To put these ideas into practice, Sethares (with collaborators and students) developed a freely available software-based synthesizer, the TransFormSynth, which enables a performer to bend tunings polyphonically during performance. In April 2008, Sethares used the TransFormSynth to compose and record the first musical piece that used dynamic tonality, which he called "C to Shining C" (although the piece, as recorded, is not actually in any musical key). A single chord is played throughout the piece, yet it gains a feeling of tension and release through its tuning progression from 19-tone equal temperament tuning to 5-tone equal temperament tuning and back, complemented by a slower timbre progression from a fully harmonic timbre to a fully tuning-aligned timbre.

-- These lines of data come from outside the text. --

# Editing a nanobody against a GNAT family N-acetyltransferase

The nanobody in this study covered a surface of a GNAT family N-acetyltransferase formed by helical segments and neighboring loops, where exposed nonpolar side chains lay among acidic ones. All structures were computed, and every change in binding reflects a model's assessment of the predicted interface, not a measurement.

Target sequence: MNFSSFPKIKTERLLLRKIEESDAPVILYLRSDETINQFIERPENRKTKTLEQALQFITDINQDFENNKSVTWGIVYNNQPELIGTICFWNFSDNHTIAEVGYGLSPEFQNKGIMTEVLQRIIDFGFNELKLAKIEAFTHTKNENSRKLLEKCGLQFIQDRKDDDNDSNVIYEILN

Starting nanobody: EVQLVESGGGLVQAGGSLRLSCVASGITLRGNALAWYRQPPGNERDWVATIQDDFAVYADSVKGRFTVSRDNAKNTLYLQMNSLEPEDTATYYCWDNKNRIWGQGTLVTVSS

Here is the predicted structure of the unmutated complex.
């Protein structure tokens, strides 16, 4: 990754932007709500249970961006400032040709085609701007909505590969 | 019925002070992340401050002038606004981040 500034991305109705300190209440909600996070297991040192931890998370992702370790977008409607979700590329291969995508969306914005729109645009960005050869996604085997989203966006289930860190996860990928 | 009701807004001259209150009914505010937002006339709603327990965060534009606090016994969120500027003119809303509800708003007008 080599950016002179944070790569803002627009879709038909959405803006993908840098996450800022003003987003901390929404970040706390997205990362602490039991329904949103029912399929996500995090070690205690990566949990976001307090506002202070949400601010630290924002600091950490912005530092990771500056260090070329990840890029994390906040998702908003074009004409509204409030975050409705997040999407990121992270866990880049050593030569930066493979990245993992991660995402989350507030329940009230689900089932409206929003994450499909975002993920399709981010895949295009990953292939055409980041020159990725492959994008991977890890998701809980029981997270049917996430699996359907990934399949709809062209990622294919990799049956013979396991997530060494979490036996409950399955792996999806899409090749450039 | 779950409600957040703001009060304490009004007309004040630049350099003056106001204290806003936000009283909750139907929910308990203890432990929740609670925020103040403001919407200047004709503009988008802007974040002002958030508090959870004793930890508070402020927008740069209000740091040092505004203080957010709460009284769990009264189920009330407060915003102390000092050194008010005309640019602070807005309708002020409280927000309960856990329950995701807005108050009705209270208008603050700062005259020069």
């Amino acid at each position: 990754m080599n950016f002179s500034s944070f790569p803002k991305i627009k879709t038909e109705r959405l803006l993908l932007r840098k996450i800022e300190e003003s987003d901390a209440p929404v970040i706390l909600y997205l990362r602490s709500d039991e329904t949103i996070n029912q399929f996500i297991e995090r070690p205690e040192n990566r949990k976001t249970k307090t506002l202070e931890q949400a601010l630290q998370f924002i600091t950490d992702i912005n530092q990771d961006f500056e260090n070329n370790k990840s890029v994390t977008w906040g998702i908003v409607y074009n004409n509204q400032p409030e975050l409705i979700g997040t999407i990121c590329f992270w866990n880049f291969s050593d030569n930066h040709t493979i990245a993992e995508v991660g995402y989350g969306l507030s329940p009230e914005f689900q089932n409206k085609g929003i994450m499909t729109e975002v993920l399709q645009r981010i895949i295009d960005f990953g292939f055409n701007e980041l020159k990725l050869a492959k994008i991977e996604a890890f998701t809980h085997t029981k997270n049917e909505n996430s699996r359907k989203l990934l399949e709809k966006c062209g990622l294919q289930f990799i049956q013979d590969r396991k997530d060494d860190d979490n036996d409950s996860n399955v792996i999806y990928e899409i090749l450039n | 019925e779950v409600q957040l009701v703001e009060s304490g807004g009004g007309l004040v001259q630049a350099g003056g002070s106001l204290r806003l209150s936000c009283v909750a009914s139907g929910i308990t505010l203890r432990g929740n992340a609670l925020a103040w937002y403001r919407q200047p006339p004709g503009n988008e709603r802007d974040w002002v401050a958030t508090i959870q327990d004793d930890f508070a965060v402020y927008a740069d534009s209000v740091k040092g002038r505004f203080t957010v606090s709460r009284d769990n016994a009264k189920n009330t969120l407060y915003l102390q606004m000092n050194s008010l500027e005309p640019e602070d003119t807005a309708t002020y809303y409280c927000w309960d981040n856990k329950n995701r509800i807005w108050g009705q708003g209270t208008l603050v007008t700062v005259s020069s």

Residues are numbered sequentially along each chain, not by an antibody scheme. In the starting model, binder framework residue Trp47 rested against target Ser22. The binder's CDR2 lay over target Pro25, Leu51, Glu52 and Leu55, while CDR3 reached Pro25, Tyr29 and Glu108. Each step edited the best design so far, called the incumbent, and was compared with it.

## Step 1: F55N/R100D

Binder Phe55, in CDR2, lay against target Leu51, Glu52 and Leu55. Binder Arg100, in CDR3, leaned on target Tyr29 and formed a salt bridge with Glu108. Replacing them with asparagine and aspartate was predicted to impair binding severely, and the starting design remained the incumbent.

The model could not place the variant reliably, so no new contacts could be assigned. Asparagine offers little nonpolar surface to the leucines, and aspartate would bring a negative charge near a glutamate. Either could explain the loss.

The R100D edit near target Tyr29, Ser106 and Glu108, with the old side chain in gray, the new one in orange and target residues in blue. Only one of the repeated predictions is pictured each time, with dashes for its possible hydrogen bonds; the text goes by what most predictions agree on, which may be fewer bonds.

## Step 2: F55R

In 2009, Sethares led the Isomorphic Conspiracy's extension of Dynamic tonality to include a wider variety of tunings, including

  • Equal tunings, such as 12-tone equal temperament (abbreviated "12-tet"), 19-tet, and 31-tet;
  • Non-equal tunings such as 1/4-comma meantone and Pythagorean tuning;
  • Irregular tunings such as circulating or "well" temperaments; and
  • Closely related rank-2 Just Intonation tunings,
  • All of these different tunings can be controlled with identical fingering and full consonance using a dynamic-tonality-capable synthesizer such as the TransFormSynth and an isomorphic keyboard. (The TransFormSynth maps the Wicki/Hayden note-layout to the standard QWERTY keyboard, so that no special keyboard is necessary.)

    Musica Facta

    Sethares' conception of consonance is one of the foundation-stones of a new research program called Musica Facta.